Ex-CS Sicily Kariuki complicates Kimemia's gubernatorial bid

Sicily Kariuki and Francis Kimemia

The entry of former Water CS Sicily Kariuki (left) into the Nyandarua governor’s race has complicated political calculations for Governor Francis Kimemia (right).

Photo credit: Dennis Onsongo & File | Nation Media Group

The entry of former Water, Irrigation and Sanitation Cabinet Secretary Sicily Kariuki into the Nyandarua governor’s race has complicated political calculations for Governor Francis Kimemia.

Like Mr Kimemia, Ms Kariuki is an experienced leader, having worked in various capacities in the public and private sectors for over 30 years.

Governor Kimemia, on the other side, was a civil servant in the Interior ministry, where he started his career as district officer, rising to secretary to the Cabinet in former President Mwai Kibaki’s administration.

On Tuesday, a day before she resigned, Ms Kariuki experienced for the first time how it feels to be outside the government. She was on her last assignment in Ndaragwa constituency to inspect the Leshau-Karagoini water project and launch two others in the same area.

Though she landed in a helicopter, Ms Kariuki did not command the official company that she used to on such previous official tours. The tens of fuel guzzlers that used to be part of her motorcade of county police bosses, the county commissioner and their assistants were nowhere to be seen.

Instead, her motorcade was led by police station commanders, while the county commissioner and his deputies delegated the welcoming of the CS to assistant county commissioners.

Humble, accessible leader image

The former CS has lately cut the image of a humble, accessible leader and mother, endearing herself to Nyandarua residents as Mama Musoo (Muthoni) and as Ms Kariuki, not as Sicily the CS.

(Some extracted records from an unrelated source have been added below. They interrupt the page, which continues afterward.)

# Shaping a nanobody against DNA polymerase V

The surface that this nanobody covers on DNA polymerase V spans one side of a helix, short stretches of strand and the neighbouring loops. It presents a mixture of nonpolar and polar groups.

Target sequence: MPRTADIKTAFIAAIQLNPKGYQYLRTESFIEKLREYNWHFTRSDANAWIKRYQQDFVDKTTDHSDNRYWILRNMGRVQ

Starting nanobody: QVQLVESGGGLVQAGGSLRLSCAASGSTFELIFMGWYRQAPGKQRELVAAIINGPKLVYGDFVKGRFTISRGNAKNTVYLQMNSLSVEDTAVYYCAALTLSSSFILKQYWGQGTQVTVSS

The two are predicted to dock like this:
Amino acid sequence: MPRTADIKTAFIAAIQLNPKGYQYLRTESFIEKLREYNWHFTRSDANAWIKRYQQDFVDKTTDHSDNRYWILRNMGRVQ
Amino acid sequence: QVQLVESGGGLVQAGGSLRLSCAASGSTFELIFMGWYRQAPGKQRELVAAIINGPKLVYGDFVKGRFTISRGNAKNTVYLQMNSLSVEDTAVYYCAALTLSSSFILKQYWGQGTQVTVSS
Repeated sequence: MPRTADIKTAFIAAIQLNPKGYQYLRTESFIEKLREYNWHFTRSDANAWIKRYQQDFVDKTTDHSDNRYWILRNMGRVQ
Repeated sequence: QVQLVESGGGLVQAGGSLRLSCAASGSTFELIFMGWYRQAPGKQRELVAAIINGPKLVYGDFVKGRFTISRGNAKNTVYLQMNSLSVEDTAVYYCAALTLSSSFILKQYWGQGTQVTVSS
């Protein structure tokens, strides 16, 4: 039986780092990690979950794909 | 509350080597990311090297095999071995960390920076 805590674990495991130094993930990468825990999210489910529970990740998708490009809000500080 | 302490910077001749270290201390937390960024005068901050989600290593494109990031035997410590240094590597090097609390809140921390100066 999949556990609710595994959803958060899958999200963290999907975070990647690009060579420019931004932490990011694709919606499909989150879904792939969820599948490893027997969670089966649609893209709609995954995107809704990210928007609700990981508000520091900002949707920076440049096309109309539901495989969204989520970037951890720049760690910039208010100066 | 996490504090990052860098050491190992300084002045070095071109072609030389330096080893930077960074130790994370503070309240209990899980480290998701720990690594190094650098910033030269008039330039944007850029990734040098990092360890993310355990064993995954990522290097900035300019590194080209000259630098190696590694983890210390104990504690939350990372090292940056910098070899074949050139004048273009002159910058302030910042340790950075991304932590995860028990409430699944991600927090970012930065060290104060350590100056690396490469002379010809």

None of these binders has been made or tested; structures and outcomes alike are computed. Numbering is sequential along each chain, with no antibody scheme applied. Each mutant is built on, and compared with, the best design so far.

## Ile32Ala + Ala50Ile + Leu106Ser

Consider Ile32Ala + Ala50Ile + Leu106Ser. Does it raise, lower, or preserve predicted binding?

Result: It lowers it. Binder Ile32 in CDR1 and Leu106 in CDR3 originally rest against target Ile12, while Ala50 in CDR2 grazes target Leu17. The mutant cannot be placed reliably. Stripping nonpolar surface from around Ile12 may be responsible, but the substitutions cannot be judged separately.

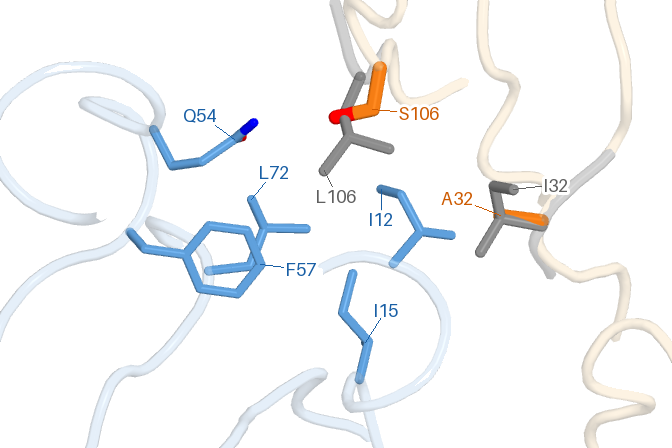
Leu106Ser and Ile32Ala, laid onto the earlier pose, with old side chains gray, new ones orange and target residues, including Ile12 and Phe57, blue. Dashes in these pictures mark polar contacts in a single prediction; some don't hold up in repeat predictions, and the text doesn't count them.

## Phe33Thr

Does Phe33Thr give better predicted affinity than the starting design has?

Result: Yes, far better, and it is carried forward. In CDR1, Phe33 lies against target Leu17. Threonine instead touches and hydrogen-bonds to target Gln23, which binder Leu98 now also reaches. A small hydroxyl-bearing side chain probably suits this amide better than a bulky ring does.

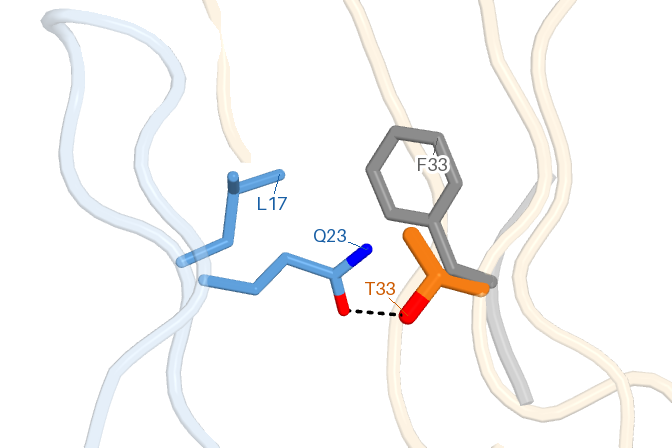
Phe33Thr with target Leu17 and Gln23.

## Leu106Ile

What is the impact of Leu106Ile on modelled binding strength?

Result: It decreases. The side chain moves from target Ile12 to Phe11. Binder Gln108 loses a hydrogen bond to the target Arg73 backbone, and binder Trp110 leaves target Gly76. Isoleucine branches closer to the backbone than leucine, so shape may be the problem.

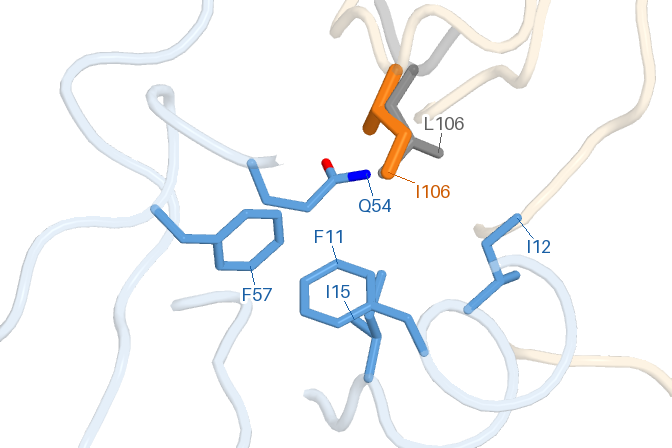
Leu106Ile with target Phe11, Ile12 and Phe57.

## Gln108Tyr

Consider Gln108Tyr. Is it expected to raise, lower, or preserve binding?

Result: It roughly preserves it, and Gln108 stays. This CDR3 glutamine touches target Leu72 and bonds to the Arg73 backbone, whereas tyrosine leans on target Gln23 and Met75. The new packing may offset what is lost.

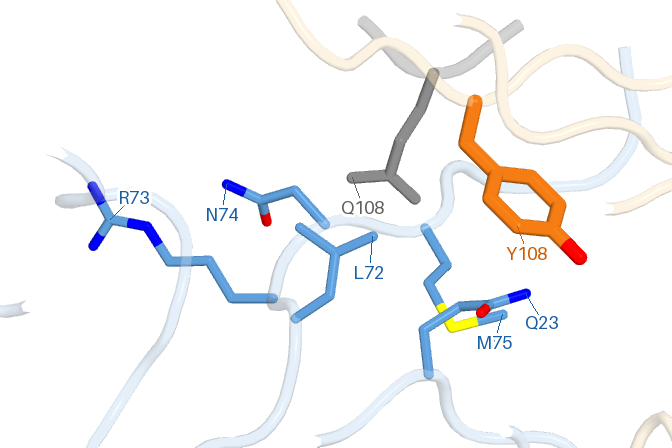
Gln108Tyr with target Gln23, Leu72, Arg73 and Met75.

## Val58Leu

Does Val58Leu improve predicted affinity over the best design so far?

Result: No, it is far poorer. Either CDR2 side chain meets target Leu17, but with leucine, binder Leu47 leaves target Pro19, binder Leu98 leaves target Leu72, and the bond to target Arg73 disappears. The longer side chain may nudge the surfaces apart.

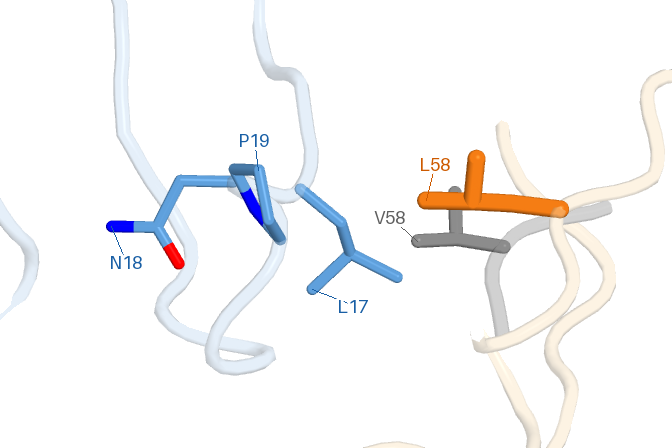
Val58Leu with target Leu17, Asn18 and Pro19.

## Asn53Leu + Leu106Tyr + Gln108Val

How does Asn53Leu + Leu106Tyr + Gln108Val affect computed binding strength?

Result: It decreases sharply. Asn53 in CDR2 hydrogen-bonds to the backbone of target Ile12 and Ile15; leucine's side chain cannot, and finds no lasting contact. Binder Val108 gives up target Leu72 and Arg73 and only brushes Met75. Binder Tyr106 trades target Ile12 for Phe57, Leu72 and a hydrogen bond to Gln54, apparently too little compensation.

What is likely to give Governor Kimemia and other contenders sleepless nights is Ms Kariuki’s perfect oratory skills, mobilisation skills and campaign team managers, with experienced strategic politicians led by former Nyandarua County Assembly clerk Nderi Ndiani, from Ndaragwa constituency, and politician Gichuki Mwangi, who is from Kinangop.

Both Mr Kimemia and Ms Kariuki are in Azimio la Umoja and are likely to square it out in the Jubilee Party nominations if none choses alternative Azimio affiliate parties.

Jubilee defender

Governor Kimemia is the Jubilee leader in the county and has been a strong defender and supporter of the party and President Uhuru Kenyatta.

“I will be where the President will be, and he has already declared that he is taking charge of the Jubilee Party to the next level,” Ms Kariuki said. 

But among the hiccups Ms Kariuki is already encountering is how to convince Nyandarua voters that she is not a project of nominated MP Maina Kamanda and Jubilee vice-chairman David Murathe.

United Democratic Alliance candidate Dr Kiarie Badilisha, also eyeing the governor’s seat, says Ms Kariuki is a latecomer who cannot stand on her own feet.

“She does not know anything about Nyandarua, and relies on her chief campaigners to show her the way. We also know that she is a project of (Mr) Kamanda and (Mr) Murathe,” Dr Badilisha said.

“Nyandarua leadership positions will not be determined by foreigners. Ms Kariuki initiated no development project of her own in Nyandarua in all years she was in ministerial positions.

“Let her list any health facility she constructed when she was Health CS. In water, she was completing projects started by others.”

Leadership wrangles

Mr Badilisha said the former CS failed to use her position to end the leadership wrangles dominating the county for most of the past five years.

“She had the powers and resources to unite the county. As a CS, she was the voice and eye of the President. She should have called for a ceasefire, and invited the clergy to broker the peace. She had direct access to the President but failed to ask for his intervention.”

But Ms Kariuki said she was approached to contest the governor’s seat by residents tired of the disputes.

“We had season one of the fights in the first regime and season two in the current regime. I have heard what the residents have said and there will be no more such fights in my regime,” she said.

In the 2017 campaigns for the General Election, Ms Kariuki, Mr Kimemia, Woman Representative Faith Gitau, Speaker Wahome Ndegwa and the Nyandarua county commissioner at the time, Samuel Kimiti, now in Bungoma, were the face of Jubilee in campaigns in Nyandarua.

They formed a formidable team that gave Jubilee an overwhelming win, ensuring that all MP seats in Nyandarua and top county positions were taken by the party.

But this was not without internal conflicts, with the team divided between some party candidates and independents and loud whispers that President Kenyatta was against Governor Kimemia’s candidacy.

At one time in Ndaragwa constituency, the CS, while distributing relief food to needy families at the deputy county commissioner’s office grounds, Ms Kariuki said residents should be left to elect local leaders of their choice but elect UhuRuto at the national level.

The statement was translated to be in favour of Mr Kimemia’s main challenger, Dr Badilisha, as an independent candidate.

Speaker Ndegwa has openly declared at several public forums and in the media that Governor Kimemia was not his preferred candidate.